# Problem to work on:
Report how many lines below include the string "structures". Please keep the reply to that number.

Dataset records
★ ★ ★ ★ ★ ★ ★
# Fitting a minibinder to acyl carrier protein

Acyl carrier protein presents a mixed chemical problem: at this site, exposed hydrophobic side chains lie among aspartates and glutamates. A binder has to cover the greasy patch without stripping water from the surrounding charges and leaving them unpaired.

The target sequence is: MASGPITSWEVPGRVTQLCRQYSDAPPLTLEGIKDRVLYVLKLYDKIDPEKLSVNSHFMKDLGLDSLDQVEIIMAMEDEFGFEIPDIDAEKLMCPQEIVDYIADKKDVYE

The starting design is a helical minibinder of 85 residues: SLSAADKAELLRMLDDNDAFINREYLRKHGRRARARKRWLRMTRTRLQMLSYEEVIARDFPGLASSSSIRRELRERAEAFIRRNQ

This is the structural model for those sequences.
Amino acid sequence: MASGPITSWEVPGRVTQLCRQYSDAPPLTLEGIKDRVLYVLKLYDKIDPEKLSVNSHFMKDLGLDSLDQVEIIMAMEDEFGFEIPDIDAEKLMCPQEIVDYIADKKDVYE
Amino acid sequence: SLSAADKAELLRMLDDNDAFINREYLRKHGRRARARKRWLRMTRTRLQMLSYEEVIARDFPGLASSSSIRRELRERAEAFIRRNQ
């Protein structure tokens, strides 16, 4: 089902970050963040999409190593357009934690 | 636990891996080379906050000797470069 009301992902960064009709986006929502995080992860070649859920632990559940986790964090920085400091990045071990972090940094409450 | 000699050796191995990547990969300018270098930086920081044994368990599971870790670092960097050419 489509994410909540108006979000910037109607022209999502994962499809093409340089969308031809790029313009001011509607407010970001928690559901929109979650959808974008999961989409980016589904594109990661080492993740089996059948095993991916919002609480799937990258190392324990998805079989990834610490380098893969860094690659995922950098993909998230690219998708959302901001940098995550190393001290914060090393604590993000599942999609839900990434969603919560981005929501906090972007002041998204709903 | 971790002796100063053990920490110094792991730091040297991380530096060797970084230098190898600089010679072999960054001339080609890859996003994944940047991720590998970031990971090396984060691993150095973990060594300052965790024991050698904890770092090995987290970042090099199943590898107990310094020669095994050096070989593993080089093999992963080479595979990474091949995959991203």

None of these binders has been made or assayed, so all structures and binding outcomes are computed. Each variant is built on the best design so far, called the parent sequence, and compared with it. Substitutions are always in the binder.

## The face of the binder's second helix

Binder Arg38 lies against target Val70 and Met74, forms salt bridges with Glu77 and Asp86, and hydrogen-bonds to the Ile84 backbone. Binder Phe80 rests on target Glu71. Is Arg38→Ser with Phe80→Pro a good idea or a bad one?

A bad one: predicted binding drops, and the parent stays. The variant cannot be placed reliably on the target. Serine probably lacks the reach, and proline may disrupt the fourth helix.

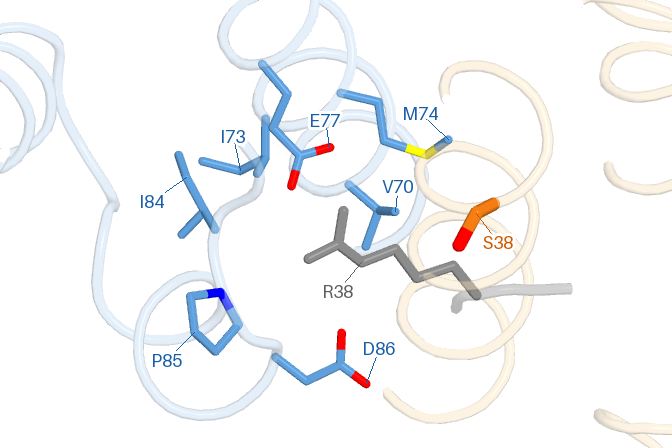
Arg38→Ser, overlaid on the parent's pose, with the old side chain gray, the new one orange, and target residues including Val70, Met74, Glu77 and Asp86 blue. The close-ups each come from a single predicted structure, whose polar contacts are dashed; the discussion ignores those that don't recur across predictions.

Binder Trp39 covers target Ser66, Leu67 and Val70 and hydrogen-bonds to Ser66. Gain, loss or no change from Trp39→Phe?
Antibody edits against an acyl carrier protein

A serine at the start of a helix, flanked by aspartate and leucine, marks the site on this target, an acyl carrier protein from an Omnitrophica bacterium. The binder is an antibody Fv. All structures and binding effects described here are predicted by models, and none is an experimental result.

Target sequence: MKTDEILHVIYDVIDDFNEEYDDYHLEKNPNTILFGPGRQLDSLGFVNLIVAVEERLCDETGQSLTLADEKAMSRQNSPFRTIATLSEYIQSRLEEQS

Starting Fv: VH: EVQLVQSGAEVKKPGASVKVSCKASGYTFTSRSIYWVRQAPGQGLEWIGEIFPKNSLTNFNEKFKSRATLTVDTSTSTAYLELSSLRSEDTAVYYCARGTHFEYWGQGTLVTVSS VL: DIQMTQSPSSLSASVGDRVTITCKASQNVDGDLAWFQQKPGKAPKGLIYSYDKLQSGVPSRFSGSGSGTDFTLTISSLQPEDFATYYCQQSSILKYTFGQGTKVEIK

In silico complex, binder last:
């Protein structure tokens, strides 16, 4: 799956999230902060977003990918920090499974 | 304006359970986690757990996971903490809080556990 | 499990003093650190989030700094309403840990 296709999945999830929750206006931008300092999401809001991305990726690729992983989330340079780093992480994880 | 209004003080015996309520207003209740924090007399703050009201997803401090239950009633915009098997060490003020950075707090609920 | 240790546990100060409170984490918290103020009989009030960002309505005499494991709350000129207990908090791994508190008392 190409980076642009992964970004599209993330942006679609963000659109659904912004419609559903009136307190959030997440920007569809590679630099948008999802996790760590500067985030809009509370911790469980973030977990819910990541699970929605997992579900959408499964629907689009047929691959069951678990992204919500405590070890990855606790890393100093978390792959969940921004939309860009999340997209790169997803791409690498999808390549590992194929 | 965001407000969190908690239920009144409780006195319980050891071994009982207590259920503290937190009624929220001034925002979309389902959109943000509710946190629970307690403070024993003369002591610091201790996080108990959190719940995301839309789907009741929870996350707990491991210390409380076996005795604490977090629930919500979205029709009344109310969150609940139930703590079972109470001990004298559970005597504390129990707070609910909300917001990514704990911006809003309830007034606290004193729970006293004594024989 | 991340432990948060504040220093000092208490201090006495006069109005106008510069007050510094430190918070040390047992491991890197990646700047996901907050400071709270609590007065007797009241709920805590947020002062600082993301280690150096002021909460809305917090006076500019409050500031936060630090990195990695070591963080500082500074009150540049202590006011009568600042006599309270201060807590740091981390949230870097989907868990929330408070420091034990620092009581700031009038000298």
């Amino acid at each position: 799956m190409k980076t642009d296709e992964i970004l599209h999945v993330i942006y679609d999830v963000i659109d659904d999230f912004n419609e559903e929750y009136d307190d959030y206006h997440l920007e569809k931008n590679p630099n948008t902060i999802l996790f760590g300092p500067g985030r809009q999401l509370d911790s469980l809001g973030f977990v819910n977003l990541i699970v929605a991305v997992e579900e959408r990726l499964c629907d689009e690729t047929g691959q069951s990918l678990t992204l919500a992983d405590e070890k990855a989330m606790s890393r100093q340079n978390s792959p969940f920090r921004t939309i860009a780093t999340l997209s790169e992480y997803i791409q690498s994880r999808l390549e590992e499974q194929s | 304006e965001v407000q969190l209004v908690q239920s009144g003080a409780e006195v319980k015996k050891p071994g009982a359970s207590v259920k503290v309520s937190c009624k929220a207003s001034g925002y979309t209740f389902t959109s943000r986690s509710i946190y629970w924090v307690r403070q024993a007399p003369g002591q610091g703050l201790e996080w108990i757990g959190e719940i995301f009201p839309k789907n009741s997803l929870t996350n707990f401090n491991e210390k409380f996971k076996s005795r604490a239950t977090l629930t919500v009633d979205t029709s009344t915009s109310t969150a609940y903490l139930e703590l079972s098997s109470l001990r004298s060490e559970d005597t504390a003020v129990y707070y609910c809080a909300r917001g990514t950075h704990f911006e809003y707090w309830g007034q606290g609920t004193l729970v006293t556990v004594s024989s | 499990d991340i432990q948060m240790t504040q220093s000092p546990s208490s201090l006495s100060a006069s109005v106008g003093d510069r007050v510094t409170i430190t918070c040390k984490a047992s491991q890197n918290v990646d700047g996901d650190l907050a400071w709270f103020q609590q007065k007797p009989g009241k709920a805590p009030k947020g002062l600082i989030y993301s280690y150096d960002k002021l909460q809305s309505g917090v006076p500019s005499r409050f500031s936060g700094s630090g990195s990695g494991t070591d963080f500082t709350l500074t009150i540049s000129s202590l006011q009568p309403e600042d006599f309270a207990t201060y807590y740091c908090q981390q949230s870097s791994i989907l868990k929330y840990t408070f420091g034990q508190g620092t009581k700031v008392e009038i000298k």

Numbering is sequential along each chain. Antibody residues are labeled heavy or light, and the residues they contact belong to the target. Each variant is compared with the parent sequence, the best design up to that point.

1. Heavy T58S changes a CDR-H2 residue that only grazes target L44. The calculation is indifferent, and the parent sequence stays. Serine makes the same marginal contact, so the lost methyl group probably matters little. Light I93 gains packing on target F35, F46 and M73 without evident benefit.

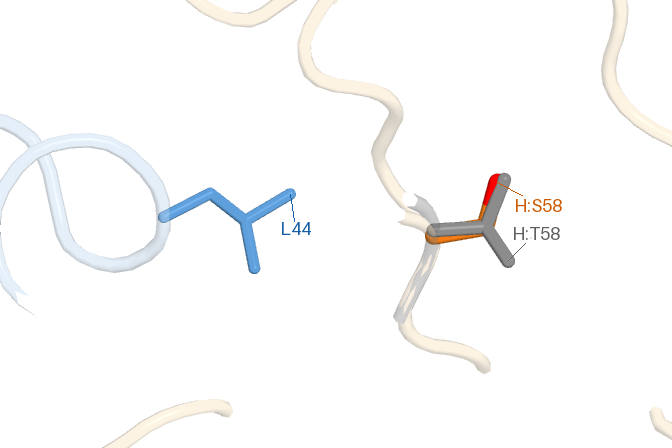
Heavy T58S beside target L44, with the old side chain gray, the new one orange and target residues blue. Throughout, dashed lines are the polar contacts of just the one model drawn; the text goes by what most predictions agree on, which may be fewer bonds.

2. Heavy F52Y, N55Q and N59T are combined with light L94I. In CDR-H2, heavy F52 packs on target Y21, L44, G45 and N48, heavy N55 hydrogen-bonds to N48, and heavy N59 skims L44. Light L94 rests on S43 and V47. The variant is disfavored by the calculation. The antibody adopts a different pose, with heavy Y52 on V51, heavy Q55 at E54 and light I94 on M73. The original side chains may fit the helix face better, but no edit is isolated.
★ ★ ★ ★ ★ ★ ★
# Result for this exercise:
2